Is it possible to distribute a device driver in a snap package? For example, if the snap package will contain a module for the kernel?


#2

No I don’t believe that would be possible. A snap is self-contained within the “snap” script itself. You might be able to accomplish this by using the snap as a sort of update manager and download a separate script to run externally.


#3

Maybe I’m wrong, but I think it is possible to do.
This would simplify the distribution of drivers, for example for graphics cards.


#4

Unless the driver is a user space driver that wouldn’t be possible as Linux kernel don’t maintain In-kernel APIs.


#5

Stop, explain to me then what is the difference between the installation, for example, of the amdgpu-pro from the larger set of DEB packages, in which there are libraries and modules that are connected to the kernel, and if this is running from the snap package?


#6

The graphics driver consists of both user space and kernel space components, the kernel space component’s compatibility of the amdgpu-pro driver also subject to the in-kernel APIs.


#7

With the AMDGPU Pro drivers they utilize the same in-kernel code as the open source AMD drivers which expose an api that AMD can rely to be consistent.

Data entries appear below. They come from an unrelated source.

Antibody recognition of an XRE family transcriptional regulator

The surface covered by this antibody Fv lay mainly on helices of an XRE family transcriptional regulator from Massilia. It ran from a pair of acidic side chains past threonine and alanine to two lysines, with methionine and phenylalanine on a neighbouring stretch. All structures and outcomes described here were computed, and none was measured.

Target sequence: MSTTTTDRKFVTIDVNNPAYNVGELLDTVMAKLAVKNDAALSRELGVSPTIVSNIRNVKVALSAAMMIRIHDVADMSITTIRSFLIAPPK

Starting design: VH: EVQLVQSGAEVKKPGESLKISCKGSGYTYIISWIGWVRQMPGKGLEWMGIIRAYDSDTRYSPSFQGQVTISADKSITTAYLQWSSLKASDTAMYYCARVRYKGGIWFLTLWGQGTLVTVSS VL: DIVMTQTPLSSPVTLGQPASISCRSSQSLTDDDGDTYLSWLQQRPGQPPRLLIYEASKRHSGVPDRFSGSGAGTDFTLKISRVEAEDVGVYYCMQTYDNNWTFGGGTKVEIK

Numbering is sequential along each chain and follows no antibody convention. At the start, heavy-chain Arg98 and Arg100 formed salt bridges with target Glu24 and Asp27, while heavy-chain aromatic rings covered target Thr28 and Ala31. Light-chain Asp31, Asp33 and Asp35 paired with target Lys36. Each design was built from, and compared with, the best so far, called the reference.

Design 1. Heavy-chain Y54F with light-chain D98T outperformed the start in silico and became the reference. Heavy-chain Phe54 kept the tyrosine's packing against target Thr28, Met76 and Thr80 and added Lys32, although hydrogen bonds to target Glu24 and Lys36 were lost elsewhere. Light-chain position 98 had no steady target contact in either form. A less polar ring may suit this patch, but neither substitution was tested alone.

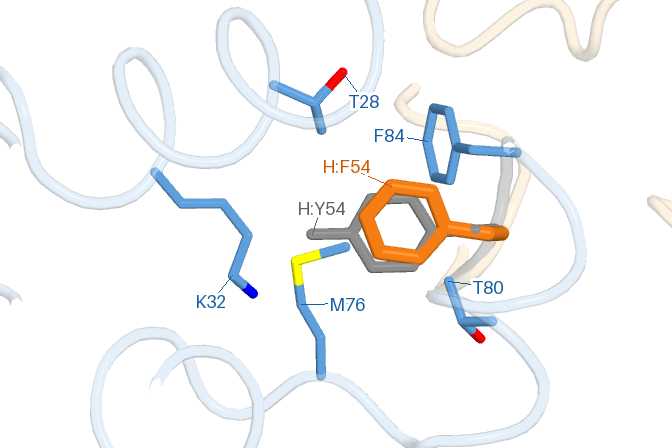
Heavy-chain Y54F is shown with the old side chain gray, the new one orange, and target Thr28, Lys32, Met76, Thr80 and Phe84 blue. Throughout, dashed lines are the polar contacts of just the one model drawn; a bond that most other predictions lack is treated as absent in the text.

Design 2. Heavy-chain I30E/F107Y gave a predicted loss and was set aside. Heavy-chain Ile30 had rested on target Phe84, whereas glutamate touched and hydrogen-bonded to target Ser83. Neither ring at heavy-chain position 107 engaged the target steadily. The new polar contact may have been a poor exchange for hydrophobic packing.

Related drivers from nVidia are compiled on every system a user installs them onto. They are subsequently recompiled for every kernel that is installed thereafter. This compilation happens on the user’s machine not the repository builders.

The mechanism that nVidia drivers use on Debian derivative distributions is called DKMS.

Drivers that are shipped with a kernel are tied explicitly to the kernel they shipped with so they are compiled at the same time, which is partly why their source is maintained as part of the kernel tree. The other reason being simplicity for development and distribution.


#8

Do you have plans to implement work with DKMS in snapd?


#9

DKMS is not related as it is simply a mechanism that rebuilds the kernel module during kernel upgrades, if the kernel module isn’t compatible in the first place it won’t work.

Proprietary drivers can be built with a wider range of kernel versions is the result of the conditional building against each of the supported in-kernel APIs and will still break with exotic kernels.